Might a poem achieve the highest acclaim by refusing to recognize that hate, or even pay attention to it, as a means to ridicule it? A poem that addresses other subjects in life and not that of the spoiled autocrat is a poem that refuses to worship hate.
Trump’s flaw, as I see it at this hour, includes both hatred and unhappy love. He is desperate because total love is unattainable, and yet he is consumed with attaining love. The evidence is clear, however, that Trump is not god, and so he is tormented. The world is shameful because it does not love him totally. Therefore the world is unjust, conspiring against him.
Poets too know something about the injustices of the world. We see how vague and incomprehensible the world can be. We see how eager the soul seeks to know what offends it. We know we are but stand-ins for others, arbitrary in our visions, interchangeable through time. Love, we know, is more important than poems. We have written for centuries in many languages of the obstacles to absolute love, to recognition, to truth, to order.
For Trump, he believes the world does not know his true worth. Therefore he hates the world.
For poets, we believe the world does not know our true worth. Therefore we seek more knowledge from living in the world and in the forms and visions of language.
Unlike Trump who seldom smiles, but smirks, who has no ability to joke, except to ridicule, who cannot fathom irony, especially about himself, who cannot laugh at himself because he cannot feel warmth authentically, who is quick to take offense, who is incapable of stepping outside himself and see he too is a fool, we poets find joy in the world, are keepers of the ironic, and know that poetry is one route to step outside ourselves into the transcendence of life.
Unlike Trump who lacks a sense of belonging, we poets seek communion.
Unlike Trump who abhors shame, we poets examine it fully.
Unlike Trump who lacks the will to doubt, we poets are askers of questions.
Unlike Trump who despises the absurd, we poets invite its uncertainties as a means to measure life and life’s possibilities.
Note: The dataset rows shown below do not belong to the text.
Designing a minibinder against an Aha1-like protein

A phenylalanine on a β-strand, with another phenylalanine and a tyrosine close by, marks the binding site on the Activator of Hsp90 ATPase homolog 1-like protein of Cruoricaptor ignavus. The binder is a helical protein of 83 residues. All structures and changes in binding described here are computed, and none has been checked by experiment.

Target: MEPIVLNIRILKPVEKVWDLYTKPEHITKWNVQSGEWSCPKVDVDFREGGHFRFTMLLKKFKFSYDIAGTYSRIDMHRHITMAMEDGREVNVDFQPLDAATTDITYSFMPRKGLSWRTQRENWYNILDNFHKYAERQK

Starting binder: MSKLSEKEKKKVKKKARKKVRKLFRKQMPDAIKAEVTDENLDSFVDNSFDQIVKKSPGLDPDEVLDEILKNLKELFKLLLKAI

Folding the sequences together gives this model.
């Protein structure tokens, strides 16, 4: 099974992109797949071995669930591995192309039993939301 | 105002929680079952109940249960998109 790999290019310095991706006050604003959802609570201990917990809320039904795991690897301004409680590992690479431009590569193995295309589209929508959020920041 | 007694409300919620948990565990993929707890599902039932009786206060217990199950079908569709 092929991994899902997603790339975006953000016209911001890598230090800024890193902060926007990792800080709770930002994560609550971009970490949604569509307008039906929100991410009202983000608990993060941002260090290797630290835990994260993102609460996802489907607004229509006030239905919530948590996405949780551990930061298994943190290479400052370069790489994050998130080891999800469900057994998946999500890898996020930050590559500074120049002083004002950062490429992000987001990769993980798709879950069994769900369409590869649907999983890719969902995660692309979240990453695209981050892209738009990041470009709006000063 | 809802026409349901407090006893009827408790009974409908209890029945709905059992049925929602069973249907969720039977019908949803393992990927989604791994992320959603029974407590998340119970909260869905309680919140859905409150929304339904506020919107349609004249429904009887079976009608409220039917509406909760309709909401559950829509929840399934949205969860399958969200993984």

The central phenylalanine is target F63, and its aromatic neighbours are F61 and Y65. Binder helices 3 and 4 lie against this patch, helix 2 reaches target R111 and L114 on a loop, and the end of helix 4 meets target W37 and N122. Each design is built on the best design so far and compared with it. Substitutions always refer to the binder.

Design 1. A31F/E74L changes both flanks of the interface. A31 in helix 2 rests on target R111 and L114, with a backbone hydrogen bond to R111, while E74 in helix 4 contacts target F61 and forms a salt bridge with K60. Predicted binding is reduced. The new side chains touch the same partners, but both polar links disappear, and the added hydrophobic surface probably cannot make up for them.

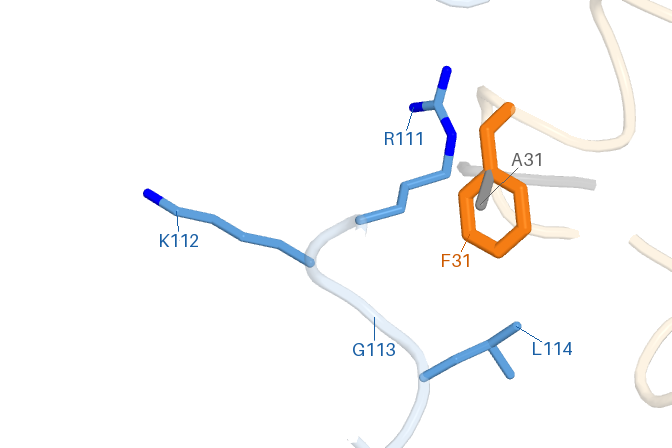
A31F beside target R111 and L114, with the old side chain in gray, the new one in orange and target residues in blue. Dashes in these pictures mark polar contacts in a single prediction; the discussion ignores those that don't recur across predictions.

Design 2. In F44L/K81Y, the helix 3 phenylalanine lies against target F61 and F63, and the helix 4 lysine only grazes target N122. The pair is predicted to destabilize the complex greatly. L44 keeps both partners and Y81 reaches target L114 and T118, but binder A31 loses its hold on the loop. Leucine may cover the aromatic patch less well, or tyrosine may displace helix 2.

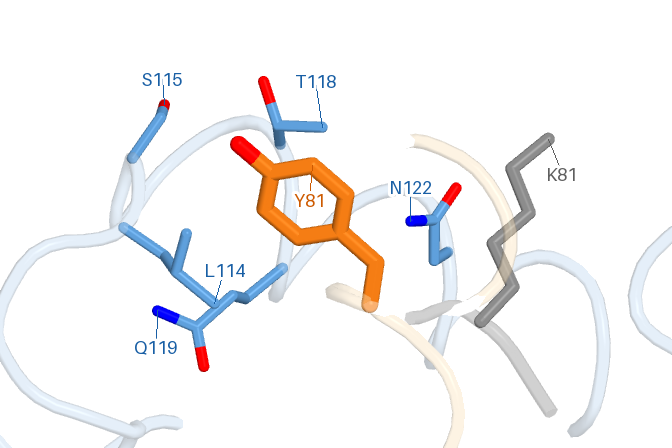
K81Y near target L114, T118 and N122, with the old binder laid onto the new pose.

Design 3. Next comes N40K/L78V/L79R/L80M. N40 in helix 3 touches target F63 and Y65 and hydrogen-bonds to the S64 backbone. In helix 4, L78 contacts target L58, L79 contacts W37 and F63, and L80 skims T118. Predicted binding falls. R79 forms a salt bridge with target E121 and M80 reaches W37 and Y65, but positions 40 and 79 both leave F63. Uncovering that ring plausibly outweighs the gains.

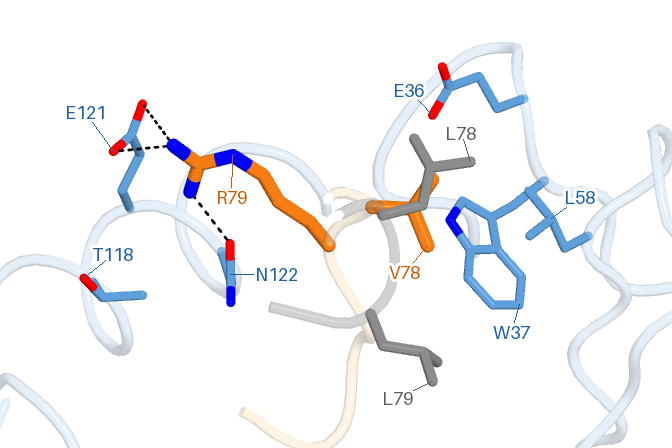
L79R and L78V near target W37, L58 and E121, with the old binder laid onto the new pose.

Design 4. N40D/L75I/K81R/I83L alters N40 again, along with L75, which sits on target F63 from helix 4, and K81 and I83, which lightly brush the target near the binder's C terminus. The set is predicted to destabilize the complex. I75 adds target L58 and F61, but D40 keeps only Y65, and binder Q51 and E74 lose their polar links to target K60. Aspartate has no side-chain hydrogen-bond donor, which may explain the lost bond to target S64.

We poets do not believe the world belongs to us. Our existence is a miracle, and yet we know our world is limited.
Unlike Trump who believes he can do as he pleases unconditionally, we poets understand that existence comes to an end. As do administrations.
At this hour of Donald Trump’s inauguration I believe it’ll be the quiet poems that point us to the miracle of human existence in the face of hatred.
It is hard to imagine the next years without poetry of the human spirit, without poetry as the fragile gift of care, and without poetry that extols connection, communion, community in the face of collective hate against the mysteries of life.